Provided material =>

□ □ □ □ □

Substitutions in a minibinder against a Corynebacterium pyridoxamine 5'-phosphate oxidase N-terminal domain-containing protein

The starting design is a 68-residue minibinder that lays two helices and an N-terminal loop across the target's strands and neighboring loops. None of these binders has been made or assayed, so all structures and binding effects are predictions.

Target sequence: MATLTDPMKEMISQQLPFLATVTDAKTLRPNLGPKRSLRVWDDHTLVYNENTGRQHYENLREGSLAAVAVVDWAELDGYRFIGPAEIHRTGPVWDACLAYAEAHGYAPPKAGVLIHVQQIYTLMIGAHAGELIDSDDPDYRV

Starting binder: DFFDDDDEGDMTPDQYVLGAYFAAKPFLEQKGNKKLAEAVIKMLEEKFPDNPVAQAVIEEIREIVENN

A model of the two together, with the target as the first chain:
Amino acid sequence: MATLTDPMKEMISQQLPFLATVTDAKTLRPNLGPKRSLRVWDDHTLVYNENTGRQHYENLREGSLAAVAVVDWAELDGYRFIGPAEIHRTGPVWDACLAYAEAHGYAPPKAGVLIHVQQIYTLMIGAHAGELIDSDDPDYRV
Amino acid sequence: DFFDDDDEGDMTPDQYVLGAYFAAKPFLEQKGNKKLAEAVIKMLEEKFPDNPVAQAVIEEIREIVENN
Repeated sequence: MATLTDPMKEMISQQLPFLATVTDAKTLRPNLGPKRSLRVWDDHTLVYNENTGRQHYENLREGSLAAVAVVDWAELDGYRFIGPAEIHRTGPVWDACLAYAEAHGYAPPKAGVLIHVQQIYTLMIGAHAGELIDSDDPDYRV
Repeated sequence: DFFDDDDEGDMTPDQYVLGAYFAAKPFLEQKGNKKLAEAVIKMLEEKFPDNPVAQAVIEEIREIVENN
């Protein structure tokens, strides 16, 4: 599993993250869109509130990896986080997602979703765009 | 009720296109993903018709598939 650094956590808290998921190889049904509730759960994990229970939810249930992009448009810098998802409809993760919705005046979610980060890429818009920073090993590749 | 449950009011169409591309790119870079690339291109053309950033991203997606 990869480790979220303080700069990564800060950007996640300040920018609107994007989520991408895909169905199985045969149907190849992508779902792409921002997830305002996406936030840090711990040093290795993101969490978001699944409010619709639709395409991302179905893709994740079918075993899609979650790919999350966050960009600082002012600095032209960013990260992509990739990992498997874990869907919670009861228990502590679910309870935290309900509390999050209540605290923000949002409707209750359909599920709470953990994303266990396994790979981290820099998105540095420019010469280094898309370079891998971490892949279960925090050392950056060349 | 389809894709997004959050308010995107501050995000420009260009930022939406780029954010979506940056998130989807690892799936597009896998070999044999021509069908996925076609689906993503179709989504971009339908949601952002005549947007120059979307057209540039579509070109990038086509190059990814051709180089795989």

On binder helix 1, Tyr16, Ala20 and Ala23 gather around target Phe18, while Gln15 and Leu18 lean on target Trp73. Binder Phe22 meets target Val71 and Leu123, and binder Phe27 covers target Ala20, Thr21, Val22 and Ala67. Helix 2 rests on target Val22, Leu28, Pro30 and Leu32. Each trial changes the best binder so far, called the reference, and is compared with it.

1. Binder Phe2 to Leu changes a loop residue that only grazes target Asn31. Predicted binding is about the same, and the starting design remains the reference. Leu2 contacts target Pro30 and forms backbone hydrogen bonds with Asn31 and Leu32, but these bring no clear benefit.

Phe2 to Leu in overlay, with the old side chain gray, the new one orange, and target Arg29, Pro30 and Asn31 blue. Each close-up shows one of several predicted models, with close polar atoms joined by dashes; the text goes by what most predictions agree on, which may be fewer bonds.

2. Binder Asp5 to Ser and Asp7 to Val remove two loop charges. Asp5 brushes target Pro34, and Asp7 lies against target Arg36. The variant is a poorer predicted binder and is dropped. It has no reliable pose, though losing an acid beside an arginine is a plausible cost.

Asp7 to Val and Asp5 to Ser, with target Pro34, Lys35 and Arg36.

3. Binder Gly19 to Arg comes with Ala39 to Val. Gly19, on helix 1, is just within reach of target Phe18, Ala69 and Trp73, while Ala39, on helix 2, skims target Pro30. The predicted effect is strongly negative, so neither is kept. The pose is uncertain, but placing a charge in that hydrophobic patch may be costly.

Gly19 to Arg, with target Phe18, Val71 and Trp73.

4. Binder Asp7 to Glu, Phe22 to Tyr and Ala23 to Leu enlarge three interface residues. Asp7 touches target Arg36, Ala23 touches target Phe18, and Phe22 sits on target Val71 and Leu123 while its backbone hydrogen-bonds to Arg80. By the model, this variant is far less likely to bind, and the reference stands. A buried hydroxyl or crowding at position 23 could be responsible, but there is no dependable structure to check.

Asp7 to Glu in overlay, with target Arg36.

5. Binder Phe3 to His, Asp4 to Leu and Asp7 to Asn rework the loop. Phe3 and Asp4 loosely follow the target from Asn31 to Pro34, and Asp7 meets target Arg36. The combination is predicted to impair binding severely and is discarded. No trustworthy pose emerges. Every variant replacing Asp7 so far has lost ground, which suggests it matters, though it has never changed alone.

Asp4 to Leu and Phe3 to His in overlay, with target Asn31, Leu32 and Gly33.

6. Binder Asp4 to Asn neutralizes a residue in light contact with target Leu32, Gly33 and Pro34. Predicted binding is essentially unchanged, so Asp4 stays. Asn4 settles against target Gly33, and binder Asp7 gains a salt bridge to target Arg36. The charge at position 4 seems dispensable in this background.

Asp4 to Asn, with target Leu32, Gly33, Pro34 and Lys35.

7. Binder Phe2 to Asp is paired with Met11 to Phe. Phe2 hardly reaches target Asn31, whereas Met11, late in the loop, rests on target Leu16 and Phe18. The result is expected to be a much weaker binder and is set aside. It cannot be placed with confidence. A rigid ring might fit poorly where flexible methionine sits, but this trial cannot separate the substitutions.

□ □ □ □ □

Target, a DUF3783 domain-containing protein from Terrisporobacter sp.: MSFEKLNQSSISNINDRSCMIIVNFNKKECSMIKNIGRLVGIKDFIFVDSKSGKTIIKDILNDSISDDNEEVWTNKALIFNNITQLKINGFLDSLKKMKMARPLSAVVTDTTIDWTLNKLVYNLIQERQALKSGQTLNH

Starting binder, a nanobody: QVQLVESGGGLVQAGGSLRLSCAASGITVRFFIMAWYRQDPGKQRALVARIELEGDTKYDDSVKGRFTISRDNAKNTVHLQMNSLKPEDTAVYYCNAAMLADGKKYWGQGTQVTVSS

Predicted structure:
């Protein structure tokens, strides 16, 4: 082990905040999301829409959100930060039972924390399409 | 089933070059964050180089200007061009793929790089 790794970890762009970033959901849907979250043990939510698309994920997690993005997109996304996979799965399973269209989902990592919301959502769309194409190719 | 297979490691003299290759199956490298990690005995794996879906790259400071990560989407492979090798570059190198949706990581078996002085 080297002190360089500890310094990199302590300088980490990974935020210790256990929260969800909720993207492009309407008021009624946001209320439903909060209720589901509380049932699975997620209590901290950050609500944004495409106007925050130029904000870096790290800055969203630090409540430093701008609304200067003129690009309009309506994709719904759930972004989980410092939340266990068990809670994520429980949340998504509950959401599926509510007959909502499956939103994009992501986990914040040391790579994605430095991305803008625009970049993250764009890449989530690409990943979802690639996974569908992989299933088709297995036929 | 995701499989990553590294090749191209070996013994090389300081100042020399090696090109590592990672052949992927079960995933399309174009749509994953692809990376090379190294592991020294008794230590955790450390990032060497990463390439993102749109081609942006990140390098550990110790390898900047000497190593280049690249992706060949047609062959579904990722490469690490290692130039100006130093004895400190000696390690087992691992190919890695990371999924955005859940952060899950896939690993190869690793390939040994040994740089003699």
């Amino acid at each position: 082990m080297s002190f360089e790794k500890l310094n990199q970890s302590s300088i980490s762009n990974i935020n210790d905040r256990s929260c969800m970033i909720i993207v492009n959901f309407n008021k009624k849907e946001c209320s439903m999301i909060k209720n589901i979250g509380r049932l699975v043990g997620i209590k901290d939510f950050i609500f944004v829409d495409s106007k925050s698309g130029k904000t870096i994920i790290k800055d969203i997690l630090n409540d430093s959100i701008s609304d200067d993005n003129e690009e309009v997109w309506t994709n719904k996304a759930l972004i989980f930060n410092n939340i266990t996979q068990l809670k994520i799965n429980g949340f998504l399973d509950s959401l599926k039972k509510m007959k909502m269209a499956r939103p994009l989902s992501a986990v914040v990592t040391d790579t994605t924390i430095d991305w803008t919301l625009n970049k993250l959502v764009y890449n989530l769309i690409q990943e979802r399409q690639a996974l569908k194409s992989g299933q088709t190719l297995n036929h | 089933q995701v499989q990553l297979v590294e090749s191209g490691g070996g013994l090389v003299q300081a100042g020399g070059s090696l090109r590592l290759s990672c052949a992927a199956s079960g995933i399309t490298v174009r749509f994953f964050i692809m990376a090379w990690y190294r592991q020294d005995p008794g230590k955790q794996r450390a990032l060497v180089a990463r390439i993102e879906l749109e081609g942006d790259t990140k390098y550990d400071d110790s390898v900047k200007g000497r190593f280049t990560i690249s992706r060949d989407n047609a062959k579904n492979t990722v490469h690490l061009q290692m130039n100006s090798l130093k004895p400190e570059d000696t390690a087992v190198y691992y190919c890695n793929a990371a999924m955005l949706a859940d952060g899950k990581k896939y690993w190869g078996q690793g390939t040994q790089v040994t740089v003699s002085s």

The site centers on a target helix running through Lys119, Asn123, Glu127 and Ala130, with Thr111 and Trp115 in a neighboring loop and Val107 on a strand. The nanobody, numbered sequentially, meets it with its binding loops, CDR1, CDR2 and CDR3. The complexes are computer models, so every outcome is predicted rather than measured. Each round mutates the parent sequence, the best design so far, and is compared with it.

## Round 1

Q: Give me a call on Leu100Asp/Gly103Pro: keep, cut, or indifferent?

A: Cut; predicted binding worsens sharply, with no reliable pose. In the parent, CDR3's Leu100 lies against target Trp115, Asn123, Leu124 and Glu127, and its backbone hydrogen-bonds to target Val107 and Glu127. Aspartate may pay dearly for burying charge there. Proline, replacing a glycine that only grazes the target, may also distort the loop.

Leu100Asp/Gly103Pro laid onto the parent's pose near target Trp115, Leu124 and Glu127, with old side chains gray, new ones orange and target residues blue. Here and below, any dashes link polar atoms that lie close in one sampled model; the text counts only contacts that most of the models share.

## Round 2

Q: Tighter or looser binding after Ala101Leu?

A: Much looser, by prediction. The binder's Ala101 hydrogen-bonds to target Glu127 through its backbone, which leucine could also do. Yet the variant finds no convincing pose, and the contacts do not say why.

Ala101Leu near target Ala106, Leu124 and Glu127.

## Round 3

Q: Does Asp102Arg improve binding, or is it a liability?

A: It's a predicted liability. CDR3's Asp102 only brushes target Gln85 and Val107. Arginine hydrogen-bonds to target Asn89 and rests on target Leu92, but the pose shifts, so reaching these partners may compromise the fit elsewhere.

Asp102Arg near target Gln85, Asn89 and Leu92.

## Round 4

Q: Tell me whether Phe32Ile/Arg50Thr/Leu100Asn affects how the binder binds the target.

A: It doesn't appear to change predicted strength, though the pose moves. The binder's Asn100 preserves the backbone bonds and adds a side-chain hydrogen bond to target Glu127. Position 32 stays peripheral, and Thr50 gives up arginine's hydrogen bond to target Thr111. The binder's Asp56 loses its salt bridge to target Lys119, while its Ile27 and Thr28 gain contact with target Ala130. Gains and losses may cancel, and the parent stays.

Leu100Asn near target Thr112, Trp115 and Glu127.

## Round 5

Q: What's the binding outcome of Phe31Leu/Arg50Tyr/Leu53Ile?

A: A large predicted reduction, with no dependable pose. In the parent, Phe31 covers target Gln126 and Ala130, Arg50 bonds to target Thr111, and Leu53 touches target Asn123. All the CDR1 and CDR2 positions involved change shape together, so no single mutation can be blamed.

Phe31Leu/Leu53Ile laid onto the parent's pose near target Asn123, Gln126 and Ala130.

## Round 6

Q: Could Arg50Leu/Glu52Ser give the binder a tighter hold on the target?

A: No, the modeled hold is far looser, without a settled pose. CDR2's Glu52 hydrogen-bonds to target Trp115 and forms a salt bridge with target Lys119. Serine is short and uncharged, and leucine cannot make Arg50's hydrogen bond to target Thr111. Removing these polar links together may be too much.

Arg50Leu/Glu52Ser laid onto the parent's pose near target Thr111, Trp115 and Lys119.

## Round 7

□ □ □ □ □

Work instructions =>
Could you repeat exactly the lines above from the line with "Substitutions in a" up to and including the line with "A model of the", and only those?

Task result =>
Substitutions in a minibinder against a Corynebacterium pyridoxamine 5'-phosphate oxidase N-terminal domain-containing protein

The starting design is a 68-residue minibinder that lays two helices and an N-terminal loop across the target's strands and neighboring loops. None of these binders has been made or assayed, so all structures and binding effects are predictions.

Target sequence: MATLTDPMKEMISQQLPFLATVTDAKTLRPNLGPKRSLRVWDDHTLVYNENTGRQHYENLREGSLAAVAVVDWAELDGYRFIGPAEIHRTGPVWDACLAYAEAHGYAPPKAGVLIHVQQIYTLMIGAHAGELIDSDDPDYRV

Starting binder: DFFDDDDEGDMTPDQYVLGAYFAAKPFLEQKGNKKLAEAVIKMLEEKFPDNPVAQAVIEEIREIVENN

A model of the two together, with the target as the first chain:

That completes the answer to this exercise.